Юлька завтракала, пряча от меня зареванные за ночь глаза, давилась овсянкой и шмыгала носом.
– Юль, – я села рядом, обняла ее, прижав к себе. – Ну, не плачь, я тебя прошу! Я ведь не уезжаю никуда, мы по телефону будем разговаривать…
Дочь вцепилась в мой свитер и часто задышала, пытаясь подавить подступившие слезы. Я гладила ее по волосам, гладко забранным в шишку, а она продолжала бороться с истерикой, не желая расстраивать меня.
– Заяц, не надо… Ты ведь понимаешь, что мне нужно в больницу, только так я смогу вылечиться… – я подняла за подбородок ее голову, поцеловала в нос. – А ты поживешь у бабушки, и папа тебя на тренировки будет возить…
Юлька кивала, соглашаясь, но в глазах все равно была такая тоска, что мне стало совсем невыносимо. Чертова болезнь, заставляющая меня бросать единственную дочь…
Звонок Артема прервал наше затянувшееся прощание, я помогла Юльке одеться, еще раз поцеловала ее и пообещала позвонить ей сразу, как только она вернется из школы. Когда дверь за дочерью закрылась, я тоже начала одеваться. Конечно, я могла попросить Даниила отвезти меня, но сейчас почему-то мне меньше всего на свете был нужен Даниил Городницкий с его сочувствием. Не знаю, почему, но в последнее время мне стали неприятны встречи с ним. Я чувствовала свою вину перед его сыном, перед женой, оказавшейся обычной, доброй девахой, которую регулярно обманывает красавчик-муж. С моей помощью.
Я вздохнула, подняла пакет с вещами, взяла с полки у зеркала сумку и ключи и вышла на площадку.
…Лаврушин ждал меня в приемном покое, когда я вошла, сразу поволок в пропускник, оформил историю болезни без лишних проволочек и сам отвел в отделение. Палата оказалась чуть ли не элитная – вместо восьми человек – всего четверо, правда, помещение было рассчитано только на две койки, ну, да ладно, что ж теперь. Это все равно лучше, чем огромная общая. Моя койка оказалась у окна, из которого безбожно дуло, в связи с чем на подоконнике красовалось старое клетчатое одеяло, призванное хоть как-то уменьшить сквозняк. Кроме меня, в палате находились две женщины лет шестидесяти и молодая девочка, почти подросток. Она первая ответила на мое приветствие и сразу начала знакомиться:
– Здравствуйте! Я Оля.
– Маша.
Пока я разбирала свои вещи, она, присев на краешек моей кровати, расспрашивала о диагнозе и предыдущем лечении. Эти разговоры были неизбежны – нам предстояло провести в палате много времени, придется как-то общаться, не молчать же все время. Вскоре опять пришел Лаврушин, увел меня в отделение диагностики. Опять эти невыносимые процедуры, опять боль, кровь и страх. Хотя сейчас уже вряд ли кто-то скажет мне что-то новое…

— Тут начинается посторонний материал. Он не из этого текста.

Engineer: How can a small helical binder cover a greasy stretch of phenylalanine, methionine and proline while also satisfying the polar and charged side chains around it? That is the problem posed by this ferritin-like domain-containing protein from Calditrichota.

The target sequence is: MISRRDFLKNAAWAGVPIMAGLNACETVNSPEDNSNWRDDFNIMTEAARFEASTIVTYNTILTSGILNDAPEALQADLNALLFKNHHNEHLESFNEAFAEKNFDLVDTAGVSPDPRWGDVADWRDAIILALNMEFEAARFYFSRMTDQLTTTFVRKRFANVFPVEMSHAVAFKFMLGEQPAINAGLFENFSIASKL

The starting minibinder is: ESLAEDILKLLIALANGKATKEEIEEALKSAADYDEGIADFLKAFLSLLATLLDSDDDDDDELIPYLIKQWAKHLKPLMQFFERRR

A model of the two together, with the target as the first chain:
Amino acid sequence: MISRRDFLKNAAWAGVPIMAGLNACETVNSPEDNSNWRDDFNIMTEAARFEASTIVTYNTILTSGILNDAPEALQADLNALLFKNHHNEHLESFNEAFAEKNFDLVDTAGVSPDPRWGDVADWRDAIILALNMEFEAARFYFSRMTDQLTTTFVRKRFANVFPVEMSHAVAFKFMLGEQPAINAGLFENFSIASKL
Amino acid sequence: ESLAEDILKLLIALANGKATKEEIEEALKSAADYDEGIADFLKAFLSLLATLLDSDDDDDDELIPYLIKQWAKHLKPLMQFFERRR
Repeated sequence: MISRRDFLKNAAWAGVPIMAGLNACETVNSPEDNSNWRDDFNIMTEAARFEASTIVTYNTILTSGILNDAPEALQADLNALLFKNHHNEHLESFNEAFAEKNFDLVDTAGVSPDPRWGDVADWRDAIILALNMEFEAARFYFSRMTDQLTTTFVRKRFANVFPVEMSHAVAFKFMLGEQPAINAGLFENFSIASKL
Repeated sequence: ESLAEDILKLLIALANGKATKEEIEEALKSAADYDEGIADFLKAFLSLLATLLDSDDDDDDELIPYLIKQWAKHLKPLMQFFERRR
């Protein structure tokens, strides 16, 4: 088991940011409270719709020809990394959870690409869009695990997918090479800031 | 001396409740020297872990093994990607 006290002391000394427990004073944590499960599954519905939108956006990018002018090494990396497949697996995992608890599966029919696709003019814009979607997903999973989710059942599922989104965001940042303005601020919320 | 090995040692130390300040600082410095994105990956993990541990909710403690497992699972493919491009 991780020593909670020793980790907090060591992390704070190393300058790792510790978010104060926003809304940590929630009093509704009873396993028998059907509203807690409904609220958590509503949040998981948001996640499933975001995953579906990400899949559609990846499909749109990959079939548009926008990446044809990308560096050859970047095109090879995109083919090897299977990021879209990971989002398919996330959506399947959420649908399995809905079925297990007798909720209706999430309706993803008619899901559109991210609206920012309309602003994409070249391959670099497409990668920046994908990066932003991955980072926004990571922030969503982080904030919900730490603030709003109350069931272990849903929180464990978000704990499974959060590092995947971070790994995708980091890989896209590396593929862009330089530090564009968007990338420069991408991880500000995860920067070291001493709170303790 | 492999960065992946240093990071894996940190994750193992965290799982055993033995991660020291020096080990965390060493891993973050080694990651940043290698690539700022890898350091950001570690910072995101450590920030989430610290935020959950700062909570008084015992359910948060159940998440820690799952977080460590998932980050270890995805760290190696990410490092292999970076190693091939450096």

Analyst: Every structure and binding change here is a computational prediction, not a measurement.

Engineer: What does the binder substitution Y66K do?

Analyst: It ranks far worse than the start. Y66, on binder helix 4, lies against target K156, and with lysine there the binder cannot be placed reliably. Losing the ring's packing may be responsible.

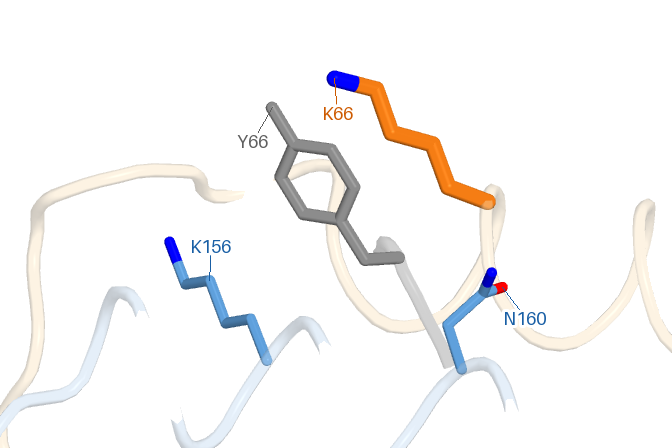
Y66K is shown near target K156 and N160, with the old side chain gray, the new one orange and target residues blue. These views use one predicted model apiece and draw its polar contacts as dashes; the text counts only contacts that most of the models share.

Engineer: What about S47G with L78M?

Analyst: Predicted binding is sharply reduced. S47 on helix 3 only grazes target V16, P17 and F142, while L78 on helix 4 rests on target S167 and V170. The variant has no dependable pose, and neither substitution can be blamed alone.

До самого обеда я пробыла там, вернулась в палату уставшая и измученная, легла на кровать, отвернувшись лицом к стене. Так прошло какое-то время, потом я вспомнила, что должна позвонить Юльке. Достала телефон и села, накрыв ноги одеялом, набрала номер. Дочь ответила почти сразу:
– Алло! Мама, это ты?
– Да, заяц, я. Как ты? Как в школе?
– Все хорошо, ты не волнуйся! А у тебя как? В какой палате лежишь? Мы с бабушкой приедем к тебе завтра!
– Юленька, завтра не надо, не мотайтесь, я ведь только сегодня уехала. Лучше в выходной, чтобы бабушке с работы не отпрашиваться. Ты на тренировку идешь вечером?
– Да, сегодня прогон будет, – Юлька вздохнула. – Хоть бы Олег пришел, а то опять что-нибудь выдумает…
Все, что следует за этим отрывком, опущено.